TASK DESCRIPTION: Find the lines below holding the word "Repeated" and copy each of them.

[Opening RECORDS SHOWN section]

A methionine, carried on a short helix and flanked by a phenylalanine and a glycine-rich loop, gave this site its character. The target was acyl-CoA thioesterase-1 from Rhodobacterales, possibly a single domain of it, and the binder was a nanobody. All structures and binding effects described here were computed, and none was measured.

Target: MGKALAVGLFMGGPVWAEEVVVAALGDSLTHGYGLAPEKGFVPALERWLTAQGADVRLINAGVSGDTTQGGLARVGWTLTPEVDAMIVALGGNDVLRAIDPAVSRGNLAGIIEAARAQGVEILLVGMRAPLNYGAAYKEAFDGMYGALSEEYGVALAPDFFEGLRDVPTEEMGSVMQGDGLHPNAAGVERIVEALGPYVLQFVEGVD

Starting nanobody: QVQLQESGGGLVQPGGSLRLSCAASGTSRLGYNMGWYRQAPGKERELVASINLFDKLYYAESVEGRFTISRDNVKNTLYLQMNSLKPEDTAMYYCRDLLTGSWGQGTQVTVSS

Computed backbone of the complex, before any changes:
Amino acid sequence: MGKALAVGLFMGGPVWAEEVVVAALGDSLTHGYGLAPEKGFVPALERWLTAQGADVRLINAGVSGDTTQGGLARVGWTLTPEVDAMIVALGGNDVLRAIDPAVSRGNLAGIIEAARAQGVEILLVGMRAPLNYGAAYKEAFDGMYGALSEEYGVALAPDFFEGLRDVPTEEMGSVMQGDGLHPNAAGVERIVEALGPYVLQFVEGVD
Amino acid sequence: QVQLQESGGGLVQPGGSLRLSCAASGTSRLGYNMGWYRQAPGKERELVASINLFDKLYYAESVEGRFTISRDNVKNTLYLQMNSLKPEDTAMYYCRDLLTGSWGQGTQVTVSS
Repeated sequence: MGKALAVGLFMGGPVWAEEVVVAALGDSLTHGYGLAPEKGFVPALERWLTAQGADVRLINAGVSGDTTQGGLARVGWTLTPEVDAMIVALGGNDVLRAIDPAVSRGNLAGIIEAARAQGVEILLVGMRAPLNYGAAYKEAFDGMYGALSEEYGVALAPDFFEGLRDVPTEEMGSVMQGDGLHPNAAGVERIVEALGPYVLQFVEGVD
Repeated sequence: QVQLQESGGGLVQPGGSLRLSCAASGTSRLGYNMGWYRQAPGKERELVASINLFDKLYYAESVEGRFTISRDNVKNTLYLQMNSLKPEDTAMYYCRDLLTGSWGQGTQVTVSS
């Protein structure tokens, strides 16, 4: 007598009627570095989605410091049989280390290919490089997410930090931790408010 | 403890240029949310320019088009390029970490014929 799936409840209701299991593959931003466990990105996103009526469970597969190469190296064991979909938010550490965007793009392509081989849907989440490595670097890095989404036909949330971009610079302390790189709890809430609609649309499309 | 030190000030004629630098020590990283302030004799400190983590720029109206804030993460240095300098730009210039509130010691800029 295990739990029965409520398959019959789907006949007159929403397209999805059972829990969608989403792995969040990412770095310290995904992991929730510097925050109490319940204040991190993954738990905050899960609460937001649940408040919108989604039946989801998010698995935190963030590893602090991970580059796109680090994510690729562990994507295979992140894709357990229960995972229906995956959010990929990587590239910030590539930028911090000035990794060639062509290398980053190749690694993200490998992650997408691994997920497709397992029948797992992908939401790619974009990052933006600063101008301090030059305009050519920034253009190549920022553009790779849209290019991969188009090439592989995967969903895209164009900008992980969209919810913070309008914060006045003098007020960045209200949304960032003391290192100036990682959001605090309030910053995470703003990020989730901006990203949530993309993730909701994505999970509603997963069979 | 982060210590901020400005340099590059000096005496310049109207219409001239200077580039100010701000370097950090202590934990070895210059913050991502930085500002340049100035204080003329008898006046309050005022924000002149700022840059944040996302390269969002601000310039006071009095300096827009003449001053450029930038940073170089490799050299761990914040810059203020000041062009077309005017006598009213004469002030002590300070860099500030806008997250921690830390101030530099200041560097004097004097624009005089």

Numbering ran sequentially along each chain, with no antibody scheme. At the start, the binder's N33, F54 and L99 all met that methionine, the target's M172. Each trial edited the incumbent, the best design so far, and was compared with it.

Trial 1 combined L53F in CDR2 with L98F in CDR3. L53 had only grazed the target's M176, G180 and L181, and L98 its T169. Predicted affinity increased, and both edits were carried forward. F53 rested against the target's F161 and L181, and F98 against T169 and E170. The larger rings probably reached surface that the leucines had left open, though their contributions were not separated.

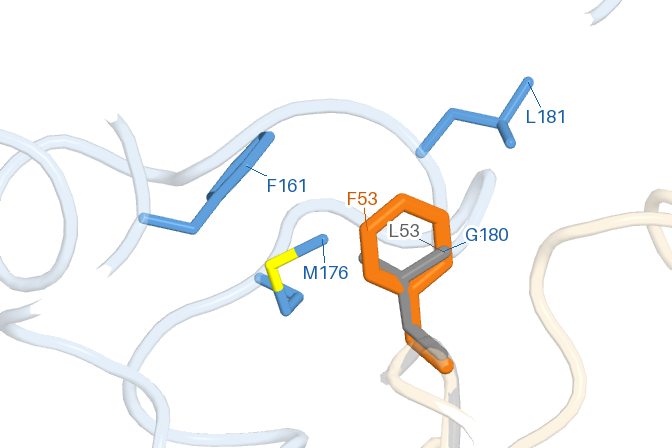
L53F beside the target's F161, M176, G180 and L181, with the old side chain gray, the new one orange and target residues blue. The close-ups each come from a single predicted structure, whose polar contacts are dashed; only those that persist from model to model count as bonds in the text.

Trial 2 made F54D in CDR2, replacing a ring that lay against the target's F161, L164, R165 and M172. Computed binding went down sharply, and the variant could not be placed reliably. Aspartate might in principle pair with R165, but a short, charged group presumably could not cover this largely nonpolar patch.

[Closing RECORDS SHOWN section]

WORKED SOLUTION:
Repeated sequence: MGKALAVGLFMGGPVWAEEVVVAALGDSLTHGYGLAPEKGFVPALERWLTAQGADVRLINAGVSGDTTQGGLARVGWTLTPEVDAMIVALGGNDVLRAIDPAVSRGNLAGIIEAARAQGVEILLVGMRAPLNYGAAYKEAFDGMYGALSEEYGVALAPDFFEGLRDVPTEEMGSVMQGDGLHPNAAGVERIVEALGPYVLQFVEGVD
Repeated sequence: QVQLQESGGGLVQPGGSLRLSCAASGTSRLGYNMGWYRQAPGKERELVASINLFDKLYYAESVEGRFTISRDNVKNTLYLQMNSLKPEDTAMYYCRDLLTGSWGQGTQVTVSS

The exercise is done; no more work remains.